TORONTO - Programmable bacteria, a gold-sniffing camera and a virtual reality tool for taking investors underground were among the innovations on display at the world's biggest annual mining convention in Toronto this week.

Their makers say these and other technologies have the potential to reshape the mining industry at every stage - from financing and exploration to extraction and cleaning up sites once the metal is gone.

Some veterans of the Prospectors and Developers Association of Canada (PDAC) convention say such innovation is badly needed in an industry traditionally resistant to change.

"There's a lot of inertia in our business," said George Salamis, chairman of Vancouver-based Integra Gold Corp. (TSXV:ICG).

"There's this mindset that, 'We've been doing this for 100 years, why would we change?' With new blood coming in, that is changing. But change is slow."

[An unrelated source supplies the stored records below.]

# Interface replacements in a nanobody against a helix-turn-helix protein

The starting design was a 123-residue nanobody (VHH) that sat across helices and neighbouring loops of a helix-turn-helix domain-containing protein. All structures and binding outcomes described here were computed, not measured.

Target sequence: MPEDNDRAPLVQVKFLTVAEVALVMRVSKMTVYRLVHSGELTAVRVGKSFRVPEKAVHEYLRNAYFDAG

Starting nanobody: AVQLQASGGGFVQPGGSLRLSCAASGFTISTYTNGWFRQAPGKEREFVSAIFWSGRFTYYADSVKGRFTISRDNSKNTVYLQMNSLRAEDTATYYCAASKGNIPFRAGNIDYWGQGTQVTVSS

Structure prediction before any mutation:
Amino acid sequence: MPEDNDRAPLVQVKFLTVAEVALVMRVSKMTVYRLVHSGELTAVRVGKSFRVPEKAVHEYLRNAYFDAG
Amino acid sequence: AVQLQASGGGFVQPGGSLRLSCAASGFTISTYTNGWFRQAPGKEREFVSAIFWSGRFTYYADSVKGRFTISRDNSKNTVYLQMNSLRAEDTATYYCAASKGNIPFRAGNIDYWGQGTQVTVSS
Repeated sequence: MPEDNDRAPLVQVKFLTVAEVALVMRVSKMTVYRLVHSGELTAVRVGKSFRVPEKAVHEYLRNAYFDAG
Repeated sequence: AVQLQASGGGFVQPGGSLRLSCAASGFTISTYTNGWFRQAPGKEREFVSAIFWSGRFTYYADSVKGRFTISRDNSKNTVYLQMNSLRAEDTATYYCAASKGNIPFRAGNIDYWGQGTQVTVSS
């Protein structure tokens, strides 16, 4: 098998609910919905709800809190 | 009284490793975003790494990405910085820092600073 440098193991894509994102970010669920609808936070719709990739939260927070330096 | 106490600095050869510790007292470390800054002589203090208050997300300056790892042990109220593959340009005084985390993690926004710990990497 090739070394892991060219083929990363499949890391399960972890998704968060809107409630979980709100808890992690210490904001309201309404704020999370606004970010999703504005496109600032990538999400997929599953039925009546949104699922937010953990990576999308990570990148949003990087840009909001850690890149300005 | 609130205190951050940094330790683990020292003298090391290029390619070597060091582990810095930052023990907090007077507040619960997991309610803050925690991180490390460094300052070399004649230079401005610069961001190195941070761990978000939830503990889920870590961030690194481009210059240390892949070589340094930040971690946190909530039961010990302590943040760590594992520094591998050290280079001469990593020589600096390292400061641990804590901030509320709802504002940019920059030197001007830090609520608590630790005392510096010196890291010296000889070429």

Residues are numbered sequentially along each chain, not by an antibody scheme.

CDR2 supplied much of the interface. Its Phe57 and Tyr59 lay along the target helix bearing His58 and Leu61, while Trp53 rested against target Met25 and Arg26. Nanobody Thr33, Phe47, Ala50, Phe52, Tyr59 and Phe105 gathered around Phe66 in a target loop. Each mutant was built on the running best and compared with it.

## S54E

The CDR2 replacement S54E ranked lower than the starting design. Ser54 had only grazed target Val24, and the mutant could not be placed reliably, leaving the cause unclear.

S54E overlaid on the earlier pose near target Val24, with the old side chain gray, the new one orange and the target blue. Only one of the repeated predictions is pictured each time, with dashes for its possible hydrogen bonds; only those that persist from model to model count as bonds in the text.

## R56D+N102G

The mining industry has been on the mend as commodity prices recover from a protracted slump. The downturn made many executives more focused on pruning budgets than investing in technology that might increase efficiency.

But even a small implementation of such products can have a huge effect on margins and operating costs, Salamis noted.

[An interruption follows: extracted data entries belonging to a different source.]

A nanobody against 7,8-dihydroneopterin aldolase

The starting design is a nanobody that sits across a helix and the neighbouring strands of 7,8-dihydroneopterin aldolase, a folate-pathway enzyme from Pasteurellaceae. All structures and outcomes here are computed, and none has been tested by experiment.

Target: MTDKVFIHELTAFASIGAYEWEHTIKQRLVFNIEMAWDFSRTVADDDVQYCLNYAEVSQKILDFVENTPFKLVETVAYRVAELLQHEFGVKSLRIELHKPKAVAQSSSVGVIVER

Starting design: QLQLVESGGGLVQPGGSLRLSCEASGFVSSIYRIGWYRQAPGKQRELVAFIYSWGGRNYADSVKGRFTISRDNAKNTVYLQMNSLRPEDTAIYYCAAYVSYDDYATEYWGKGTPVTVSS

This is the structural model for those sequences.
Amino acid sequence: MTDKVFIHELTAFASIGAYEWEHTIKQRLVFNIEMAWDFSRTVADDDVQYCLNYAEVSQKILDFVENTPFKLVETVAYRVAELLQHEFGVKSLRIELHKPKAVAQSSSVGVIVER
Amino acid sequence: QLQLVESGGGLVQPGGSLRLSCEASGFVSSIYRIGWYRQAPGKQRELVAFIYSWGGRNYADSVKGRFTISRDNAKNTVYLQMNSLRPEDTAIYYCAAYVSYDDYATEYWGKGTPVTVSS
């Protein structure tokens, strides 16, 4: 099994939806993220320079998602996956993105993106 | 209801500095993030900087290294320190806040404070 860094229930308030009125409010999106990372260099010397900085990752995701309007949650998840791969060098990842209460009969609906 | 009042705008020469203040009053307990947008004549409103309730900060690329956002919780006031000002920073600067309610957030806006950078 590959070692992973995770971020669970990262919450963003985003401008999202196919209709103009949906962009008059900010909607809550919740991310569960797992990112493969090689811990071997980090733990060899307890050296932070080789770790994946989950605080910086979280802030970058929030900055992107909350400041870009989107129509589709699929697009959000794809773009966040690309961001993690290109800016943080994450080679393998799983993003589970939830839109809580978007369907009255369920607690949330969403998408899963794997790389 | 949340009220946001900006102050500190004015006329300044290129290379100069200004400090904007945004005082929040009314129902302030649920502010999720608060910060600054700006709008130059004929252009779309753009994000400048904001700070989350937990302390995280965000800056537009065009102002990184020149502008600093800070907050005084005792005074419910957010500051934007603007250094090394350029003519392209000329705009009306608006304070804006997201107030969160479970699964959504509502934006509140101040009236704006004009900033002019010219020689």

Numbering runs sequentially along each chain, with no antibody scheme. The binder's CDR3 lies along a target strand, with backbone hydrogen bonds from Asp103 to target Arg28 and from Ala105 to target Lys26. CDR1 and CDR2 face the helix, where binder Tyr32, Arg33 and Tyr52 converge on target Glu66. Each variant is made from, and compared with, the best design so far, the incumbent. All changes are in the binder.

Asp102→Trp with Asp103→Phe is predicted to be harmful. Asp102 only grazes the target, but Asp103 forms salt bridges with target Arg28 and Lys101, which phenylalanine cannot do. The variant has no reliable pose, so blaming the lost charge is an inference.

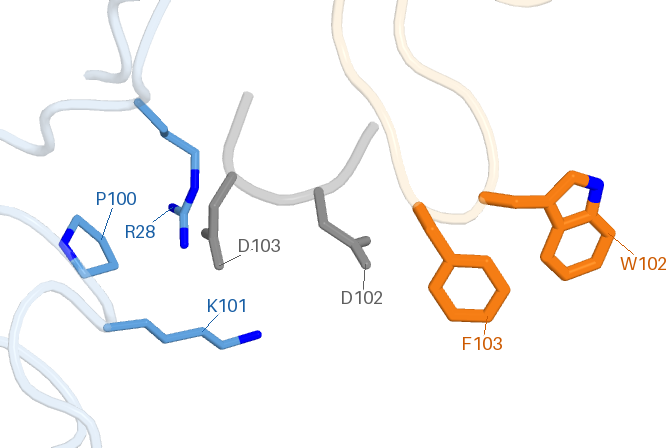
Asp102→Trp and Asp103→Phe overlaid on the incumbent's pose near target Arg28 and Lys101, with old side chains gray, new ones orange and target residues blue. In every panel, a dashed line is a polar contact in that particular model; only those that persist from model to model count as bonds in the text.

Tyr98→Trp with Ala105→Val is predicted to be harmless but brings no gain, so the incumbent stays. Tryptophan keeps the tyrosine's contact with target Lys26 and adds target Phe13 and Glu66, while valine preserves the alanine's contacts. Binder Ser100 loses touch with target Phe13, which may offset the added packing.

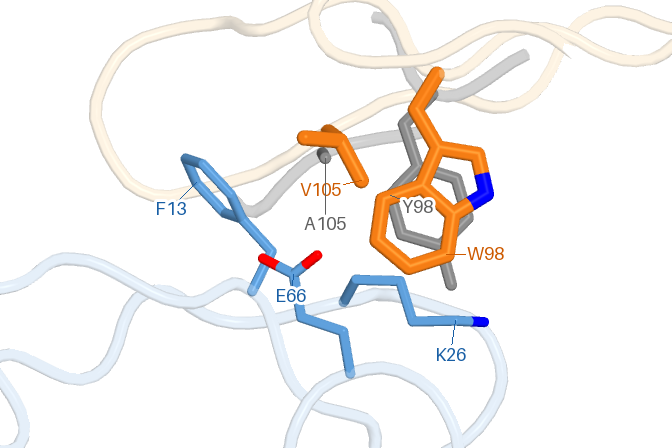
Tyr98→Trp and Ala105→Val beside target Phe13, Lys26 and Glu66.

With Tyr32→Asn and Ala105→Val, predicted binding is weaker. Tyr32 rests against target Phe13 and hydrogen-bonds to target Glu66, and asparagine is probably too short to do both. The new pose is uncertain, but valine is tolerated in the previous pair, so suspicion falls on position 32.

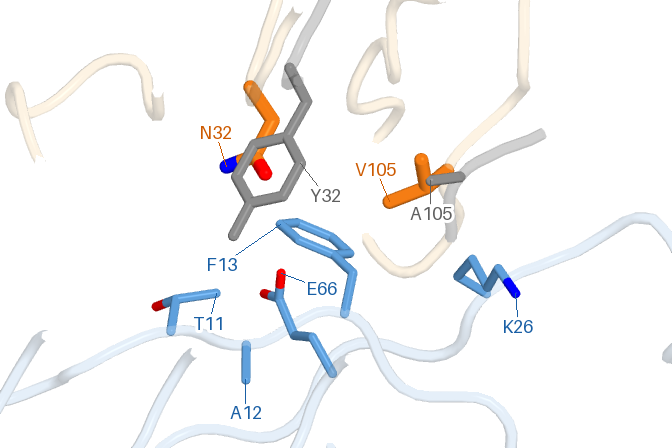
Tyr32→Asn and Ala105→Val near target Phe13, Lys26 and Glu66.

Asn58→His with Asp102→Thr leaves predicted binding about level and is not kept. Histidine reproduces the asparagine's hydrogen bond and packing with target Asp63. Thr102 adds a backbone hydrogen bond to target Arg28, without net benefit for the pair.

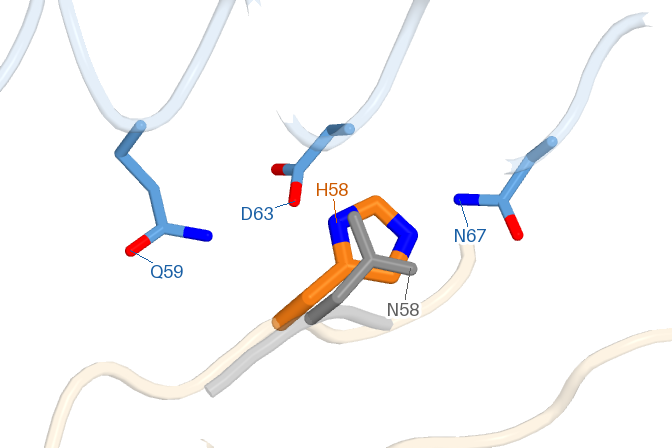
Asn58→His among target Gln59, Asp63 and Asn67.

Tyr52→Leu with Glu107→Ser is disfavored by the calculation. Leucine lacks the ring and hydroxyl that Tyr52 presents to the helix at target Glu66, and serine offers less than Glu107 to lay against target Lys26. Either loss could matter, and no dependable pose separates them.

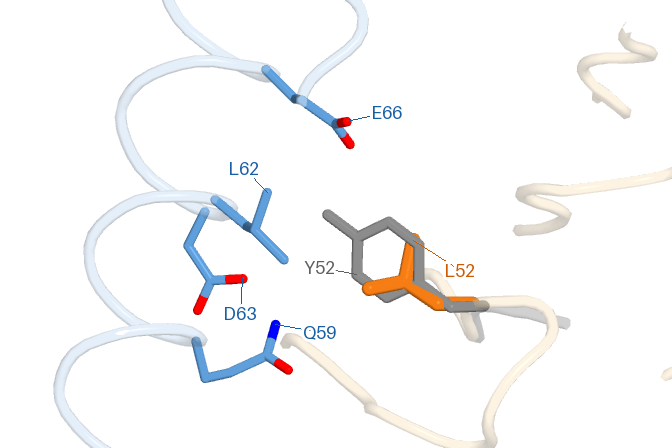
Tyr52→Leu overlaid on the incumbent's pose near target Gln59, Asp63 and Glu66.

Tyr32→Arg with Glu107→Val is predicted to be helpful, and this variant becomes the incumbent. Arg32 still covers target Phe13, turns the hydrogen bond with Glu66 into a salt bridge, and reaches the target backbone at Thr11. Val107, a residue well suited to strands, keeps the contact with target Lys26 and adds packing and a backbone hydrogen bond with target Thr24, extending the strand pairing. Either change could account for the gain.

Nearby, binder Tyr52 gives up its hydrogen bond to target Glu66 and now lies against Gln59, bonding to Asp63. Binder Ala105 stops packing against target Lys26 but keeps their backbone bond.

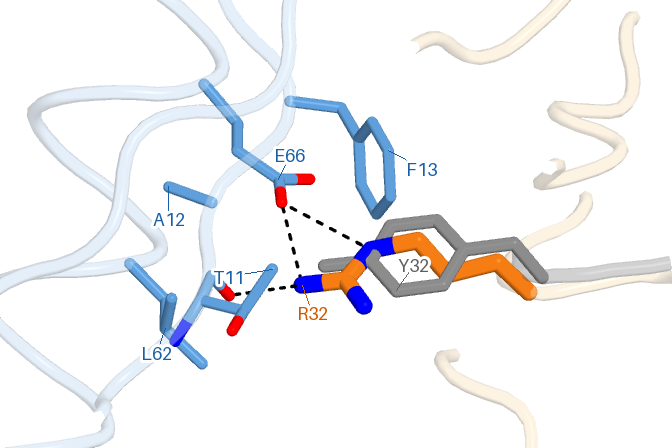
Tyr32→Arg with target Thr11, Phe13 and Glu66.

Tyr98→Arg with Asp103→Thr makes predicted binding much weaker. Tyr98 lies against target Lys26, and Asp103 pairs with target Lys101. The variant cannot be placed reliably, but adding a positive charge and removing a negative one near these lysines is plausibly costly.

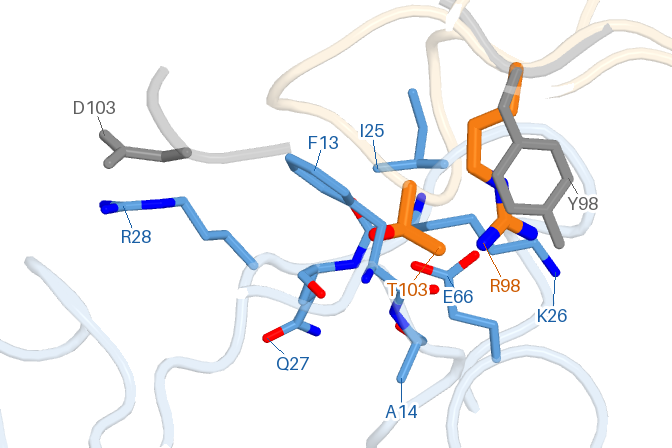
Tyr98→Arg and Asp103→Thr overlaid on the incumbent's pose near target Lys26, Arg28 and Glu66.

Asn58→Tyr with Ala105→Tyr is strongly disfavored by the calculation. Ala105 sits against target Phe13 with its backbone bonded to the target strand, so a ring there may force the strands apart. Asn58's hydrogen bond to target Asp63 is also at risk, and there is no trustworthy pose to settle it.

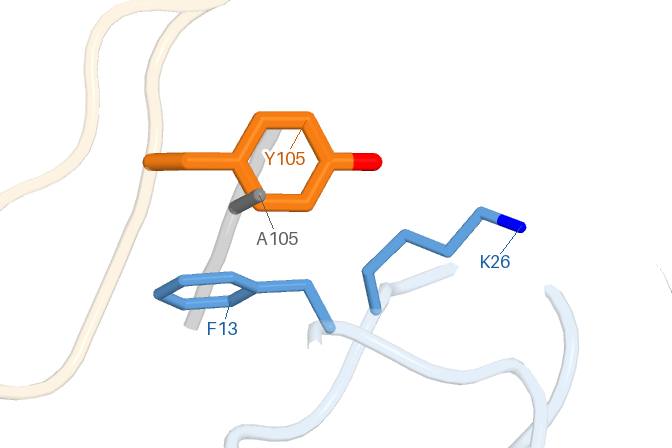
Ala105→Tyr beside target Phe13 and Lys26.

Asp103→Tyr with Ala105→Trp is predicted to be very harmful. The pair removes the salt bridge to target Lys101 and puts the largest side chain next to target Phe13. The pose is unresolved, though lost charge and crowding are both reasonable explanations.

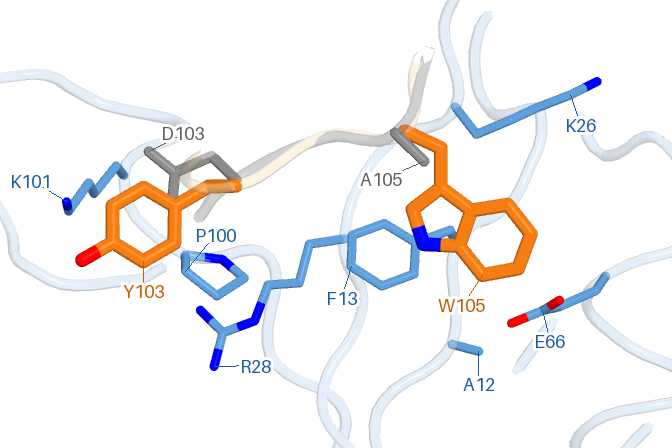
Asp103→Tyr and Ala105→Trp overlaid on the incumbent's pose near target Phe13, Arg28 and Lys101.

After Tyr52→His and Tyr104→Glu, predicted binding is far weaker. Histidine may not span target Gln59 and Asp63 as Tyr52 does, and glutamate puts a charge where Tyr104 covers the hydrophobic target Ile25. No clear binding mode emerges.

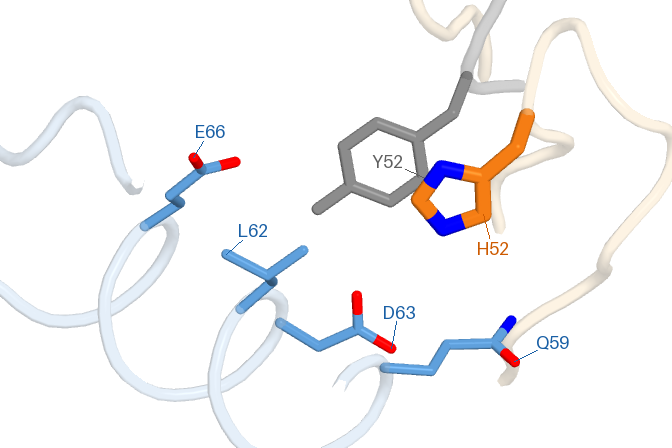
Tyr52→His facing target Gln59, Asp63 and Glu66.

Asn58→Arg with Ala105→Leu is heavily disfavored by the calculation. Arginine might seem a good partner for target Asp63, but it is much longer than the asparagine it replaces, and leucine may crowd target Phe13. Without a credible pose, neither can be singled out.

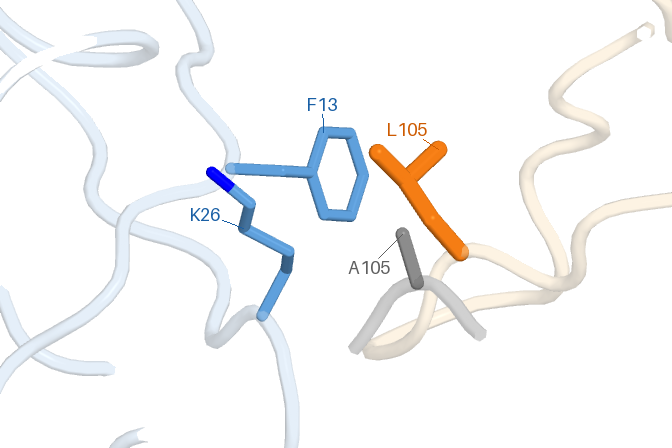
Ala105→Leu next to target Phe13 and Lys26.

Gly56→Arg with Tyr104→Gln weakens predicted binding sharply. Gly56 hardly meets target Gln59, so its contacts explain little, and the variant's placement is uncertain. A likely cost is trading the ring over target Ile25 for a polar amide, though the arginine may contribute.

"Mining is certainly ripe for that," he said.

Encouraging innovation was Integra's chief aim when it partnered with Goldcorp Inc. to create Disrupt Mining, a Shark Tank-style competition held during the opening day of the convention last Sunday.

Among the five finalists was Sudbury, Ont.-based Bio-Mine Ltd., a company that has spent the past 13 years working with bacteria that can be programmed to break down different types of rock, either to help extract valuable metals or neutralize harmful byproducts when remediating old mines.

While micro-organisms have been used in mining for nearly a century, Bio-Mine CEO Kurtis Vanwallegham says the bacteria previously used were static - "one trick ponies" that can only break down one type of rock in a particular environment.

Bio-Mine's technology is more versatile, Vanwallegham says. By feeding their bacteria a very specific diet and depriving them of certain things, a process referred to as metabolic engineering, the company is able to program the micro-organisms to target specific substances, regardless of what environment they're in.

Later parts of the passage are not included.